Como a declaração do IR é feita?

O cidadão precisa selecionar “nova declaração” ou outro botão parecido e escolher as abas. Dentre as que estão nesse programa, há doações efetuadas e também rendimentos recebidos acumuladamente, por exemplo, além de espólios e ainda de exportações e mais. Cada vez que o contribuinte escolher uma aba, ele terá de por o valor e todas as informações referentes à transação: se foi uma doação, tem-se de incluir o CNPJ e também o nome, dentre outros.

Nem todos os campos têm de ser mexidos: se a corporação ou a pessoa física não atuou com espólios naquele ano, por exemplo, é claro que não precisará declarar nada. Antes de o indivíduo enviar, ele precisa clicar em “cálculo do imposto”, para saber qual é a quantia da sua restituição, além de colocar alguma conta bancária válida. Já o imposto de renda que o indivíduo ainda terá de pagar pode ser parcelado e, para conhecer as condições, seleciona-se “imposto a pagar”.

Quando a Receita Federal manda a restituição?
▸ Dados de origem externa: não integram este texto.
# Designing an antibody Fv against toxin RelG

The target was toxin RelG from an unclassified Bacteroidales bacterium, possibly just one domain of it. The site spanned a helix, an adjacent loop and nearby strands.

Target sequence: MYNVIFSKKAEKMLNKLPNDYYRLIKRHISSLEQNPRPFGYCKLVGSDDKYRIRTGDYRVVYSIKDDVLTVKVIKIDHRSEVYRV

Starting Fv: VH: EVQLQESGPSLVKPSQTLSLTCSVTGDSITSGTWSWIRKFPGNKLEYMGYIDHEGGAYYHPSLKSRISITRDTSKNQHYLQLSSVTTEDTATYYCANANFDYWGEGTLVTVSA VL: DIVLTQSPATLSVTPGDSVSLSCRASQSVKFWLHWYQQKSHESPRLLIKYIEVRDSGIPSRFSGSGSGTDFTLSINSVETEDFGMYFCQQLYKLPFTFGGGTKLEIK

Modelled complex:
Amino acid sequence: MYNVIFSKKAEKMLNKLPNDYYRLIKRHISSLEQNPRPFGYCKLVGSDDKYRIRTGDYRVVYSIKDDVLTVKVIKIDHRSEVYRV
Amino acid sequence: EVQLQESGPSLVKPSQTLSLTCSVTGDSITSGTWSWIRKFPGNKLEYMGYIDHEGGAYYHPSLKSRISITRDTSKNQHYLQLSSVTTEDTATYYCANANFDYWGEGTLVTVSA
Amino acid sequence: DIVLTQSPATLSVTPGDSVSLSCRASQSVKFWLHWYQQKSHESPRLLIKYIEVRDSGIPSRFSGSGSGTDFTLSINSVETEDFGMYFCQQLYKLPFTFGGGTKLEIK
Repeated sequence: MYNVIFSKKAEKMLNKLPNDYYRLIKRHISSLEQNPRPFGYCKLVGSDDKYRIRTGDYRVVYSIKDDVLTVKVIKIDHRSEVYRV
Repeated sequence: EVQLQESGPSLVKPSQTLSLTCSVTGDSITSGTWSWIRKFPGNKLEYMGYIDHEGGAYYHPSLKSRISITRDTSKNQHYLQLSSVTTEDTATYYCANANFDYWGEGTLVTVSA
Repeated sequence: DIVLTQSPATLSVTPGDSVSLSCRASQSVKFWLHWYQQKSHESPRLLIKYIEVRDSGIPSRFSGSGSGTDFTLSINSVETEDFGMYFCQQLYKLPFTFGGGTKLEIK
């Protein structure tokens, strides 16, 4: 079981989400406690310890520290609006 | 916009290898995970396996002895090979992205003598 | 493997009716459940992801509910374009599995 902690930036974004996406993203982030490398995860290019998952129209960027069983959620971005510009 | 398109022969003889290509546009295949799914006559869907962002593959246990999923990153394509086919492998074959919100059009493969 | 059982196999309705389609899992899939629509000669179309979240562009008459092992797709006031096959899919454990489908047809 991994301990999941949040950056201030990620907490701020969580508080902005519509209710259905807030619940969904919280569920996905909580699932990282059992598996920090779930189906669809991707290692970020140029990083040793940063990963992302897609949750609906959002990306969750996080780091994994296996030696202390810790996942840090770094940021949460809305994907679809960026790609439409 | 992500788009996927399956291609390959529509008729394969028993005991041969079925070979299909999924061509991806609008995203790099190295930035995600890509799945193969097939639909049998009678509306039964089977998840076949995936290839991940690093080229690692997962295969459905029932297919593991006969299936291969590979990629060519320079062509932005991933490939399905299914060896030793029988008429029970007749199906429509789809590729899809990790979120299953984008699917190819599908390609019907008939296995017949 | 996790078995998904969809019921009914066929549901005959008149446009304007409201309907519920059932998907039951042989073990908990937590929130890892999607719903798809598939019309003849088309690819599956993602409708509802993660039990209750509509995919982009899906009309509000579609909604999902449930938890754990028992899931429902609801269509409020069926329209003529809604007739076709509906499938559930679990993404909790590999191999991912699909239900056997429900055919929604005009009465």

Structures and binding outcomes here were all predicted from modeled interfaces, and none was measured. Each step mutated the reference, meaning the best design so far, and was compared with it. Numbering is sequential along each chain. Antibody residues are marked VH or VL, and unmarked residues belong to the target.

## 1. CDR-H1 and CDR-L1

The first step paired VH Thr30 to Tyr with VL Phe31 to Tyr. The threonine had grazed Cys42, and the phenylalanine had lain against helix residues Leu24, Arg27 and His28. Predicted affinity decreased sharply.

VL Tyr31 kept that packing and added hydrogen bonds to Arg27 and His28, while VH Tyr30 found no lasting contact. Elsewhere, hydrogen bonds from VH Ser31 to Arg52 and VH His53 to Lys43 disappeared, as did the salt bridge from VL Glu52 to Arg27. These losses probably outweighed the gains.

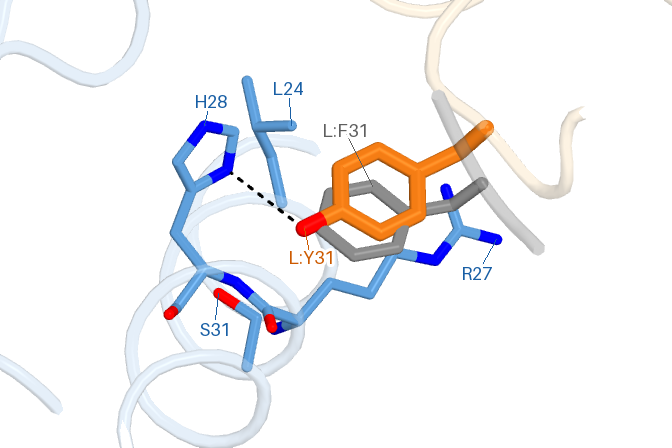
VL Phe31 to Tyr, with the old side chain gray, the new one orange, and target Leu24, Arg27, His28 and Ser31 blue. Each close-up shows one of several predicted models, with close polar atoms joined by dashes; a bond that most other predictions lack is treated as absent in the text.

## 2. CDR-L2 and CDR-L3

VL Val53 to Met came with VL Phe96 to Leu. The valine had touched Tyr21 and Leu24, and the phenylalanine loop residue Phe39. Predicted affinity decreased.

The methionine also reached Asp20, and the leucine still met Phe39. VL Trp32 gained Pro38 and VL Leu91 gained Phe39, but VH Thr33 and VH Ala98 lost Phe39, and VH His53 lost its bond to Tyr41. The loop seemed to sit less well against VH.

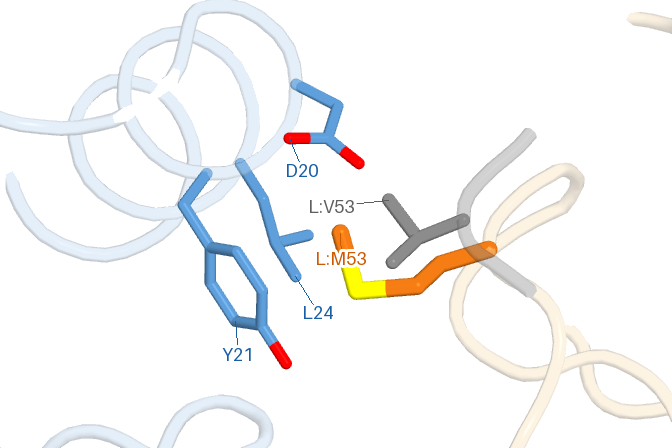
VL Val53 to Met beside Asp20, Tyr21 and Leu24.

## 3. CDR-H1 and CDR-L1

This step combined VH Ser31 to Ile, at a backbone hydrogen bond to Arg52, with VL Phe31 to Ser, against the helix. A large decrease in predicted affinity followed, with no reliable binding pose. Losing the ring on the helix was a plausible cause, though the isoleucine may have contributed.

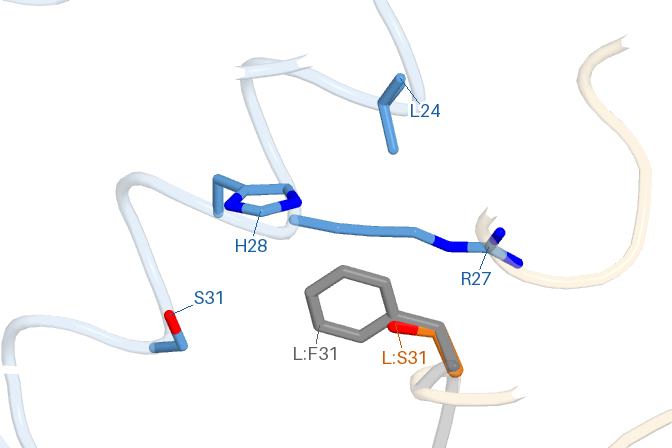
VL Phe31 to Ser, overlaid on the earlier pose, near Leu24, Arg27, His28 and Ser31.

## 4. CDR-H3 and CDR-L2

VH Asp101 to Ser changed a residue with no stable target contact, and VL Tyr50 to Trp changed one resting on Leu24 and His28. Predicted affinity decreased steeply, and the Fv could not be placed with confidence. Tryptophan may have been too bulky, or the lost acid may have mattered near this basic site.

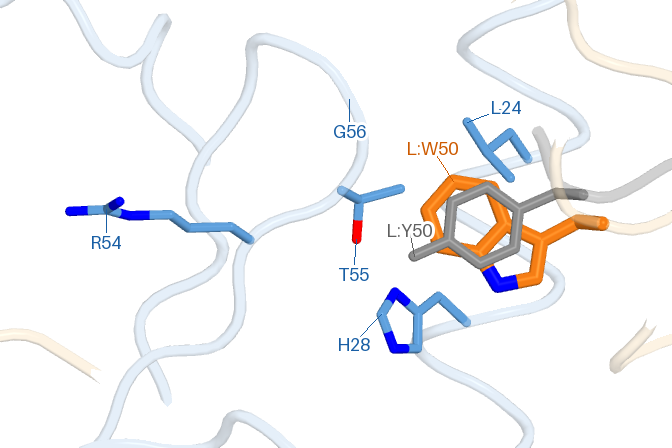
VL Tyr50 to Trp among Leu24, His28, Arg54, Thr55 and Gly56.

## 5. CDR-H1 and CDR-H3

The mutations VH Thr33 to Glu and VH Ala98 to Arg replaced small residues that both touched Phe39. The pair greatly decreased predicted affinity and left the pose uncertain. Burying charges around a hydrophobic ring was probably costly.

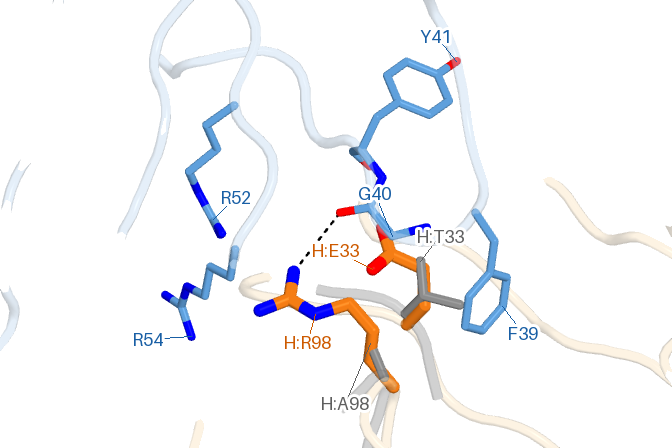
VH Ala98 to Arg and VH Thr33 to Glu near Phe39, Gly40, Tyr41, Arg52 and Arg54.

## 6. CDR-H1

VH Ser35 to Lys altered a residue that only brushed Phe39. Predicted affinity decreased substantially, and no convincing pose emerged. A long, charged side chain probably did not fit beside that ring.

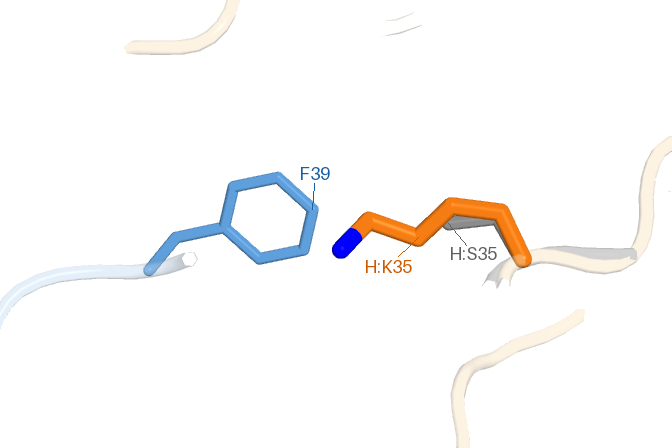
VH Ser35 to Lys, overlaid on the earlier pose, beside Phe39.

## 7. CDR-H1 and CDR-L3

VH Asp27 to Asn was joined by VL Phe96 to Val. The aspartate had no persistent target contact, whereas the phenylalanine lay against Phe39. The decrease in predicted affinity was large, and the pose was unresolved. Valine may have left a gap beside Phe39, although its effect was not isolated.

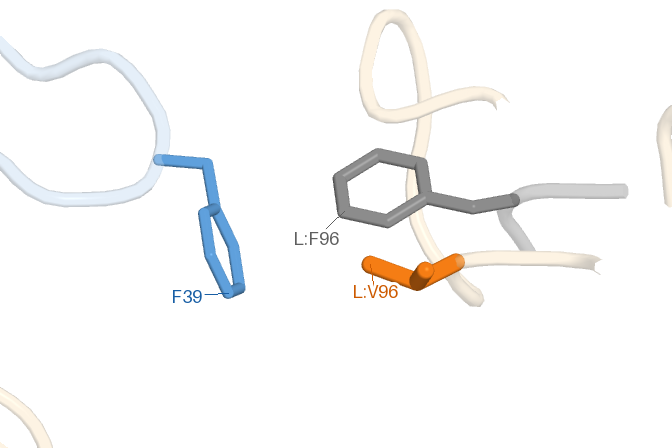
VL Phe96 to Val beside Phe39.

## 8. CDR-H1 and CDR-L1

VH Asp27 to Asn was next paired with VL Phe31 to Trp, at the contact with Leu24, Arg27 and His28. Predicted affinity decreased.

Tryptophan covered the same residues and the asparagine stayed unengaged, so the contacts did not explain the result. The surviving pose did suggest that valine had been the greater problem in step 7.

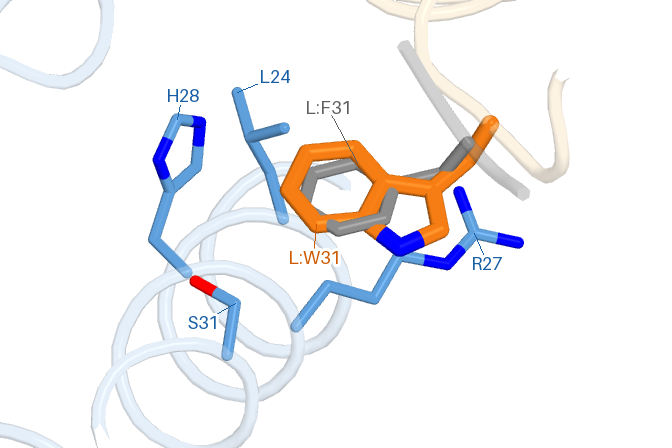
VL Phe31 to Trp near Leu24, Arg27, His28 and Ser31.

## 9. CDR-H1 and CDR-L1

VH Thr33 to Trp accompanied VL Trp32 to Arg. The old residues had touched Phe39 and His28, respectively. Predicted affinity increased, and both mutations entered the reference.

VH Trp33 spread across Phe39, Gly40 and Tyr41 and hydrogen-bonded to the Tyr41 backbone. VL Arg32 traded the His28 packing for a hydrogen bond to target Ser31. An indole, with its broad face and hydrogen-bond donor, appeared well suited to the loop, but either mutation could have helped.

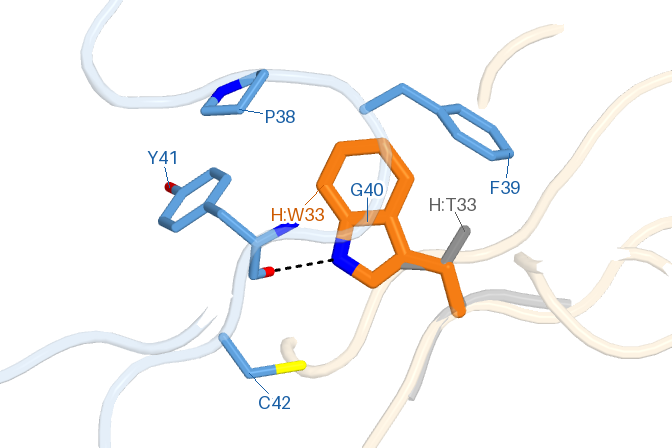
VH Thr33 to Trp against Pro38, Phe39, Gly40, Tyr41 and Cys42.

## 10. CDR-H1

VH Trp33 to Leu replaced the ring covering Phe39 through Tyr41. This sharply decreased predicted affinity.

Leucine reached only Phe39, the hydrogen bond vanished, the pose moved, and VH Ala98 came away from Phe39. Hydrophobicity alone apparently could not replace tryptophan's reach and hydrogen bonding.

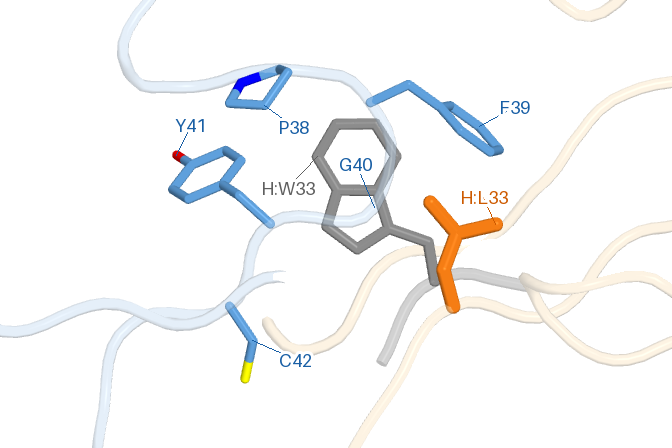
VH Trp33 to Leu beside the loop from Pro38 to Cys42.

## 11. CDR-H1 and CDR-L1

É comum que essas restituições sejam liberadas apenas no último trimestre do ano, entre outubro e novembro. Contudo, o indivíduo já fica sabendo no preenchimento da declaração quanto vai ter depositado. Para as restituições que são mais altas, é normal que a Receita faça um parcelamento; além disso, os contribuintes não recebem ao mesmo tempo a sua restituição: a cada mês ou dia, são separados alguns. Todavia, é claro que todos os que possuem valor a restituir terão o seu depósito feito.

Os gastos dedutíveis também precisam ser colocados?

É baseando-se nos gastos dedutíveis que a Receita Federal faz a restituição. Algumas coisas que podem ser colocadas dentre as deduções são as doações e também as pensões alimentícias, além das que os profissionais autônomos inserem em seus livros-caixa. Alguns valores dedutíveis têm limite, tais como a contribuição patronal, que só pode ir até R$ 1.093,00.

Como impedir pendências?

Para que o contribuinte não mande nenhum dado errado em seu IR, é preciso manter os comprovantes de pagamentos ou de recebimentos durante o ano. Por exemplo: as pessoas que pagam convênio médico precisam guardar todos os boletos pagos para poder colocar na área de dedutíveis. O software da Receita Federal também avalia quaisquer pendências antes do envio: o último campo é o “verificar pendências”.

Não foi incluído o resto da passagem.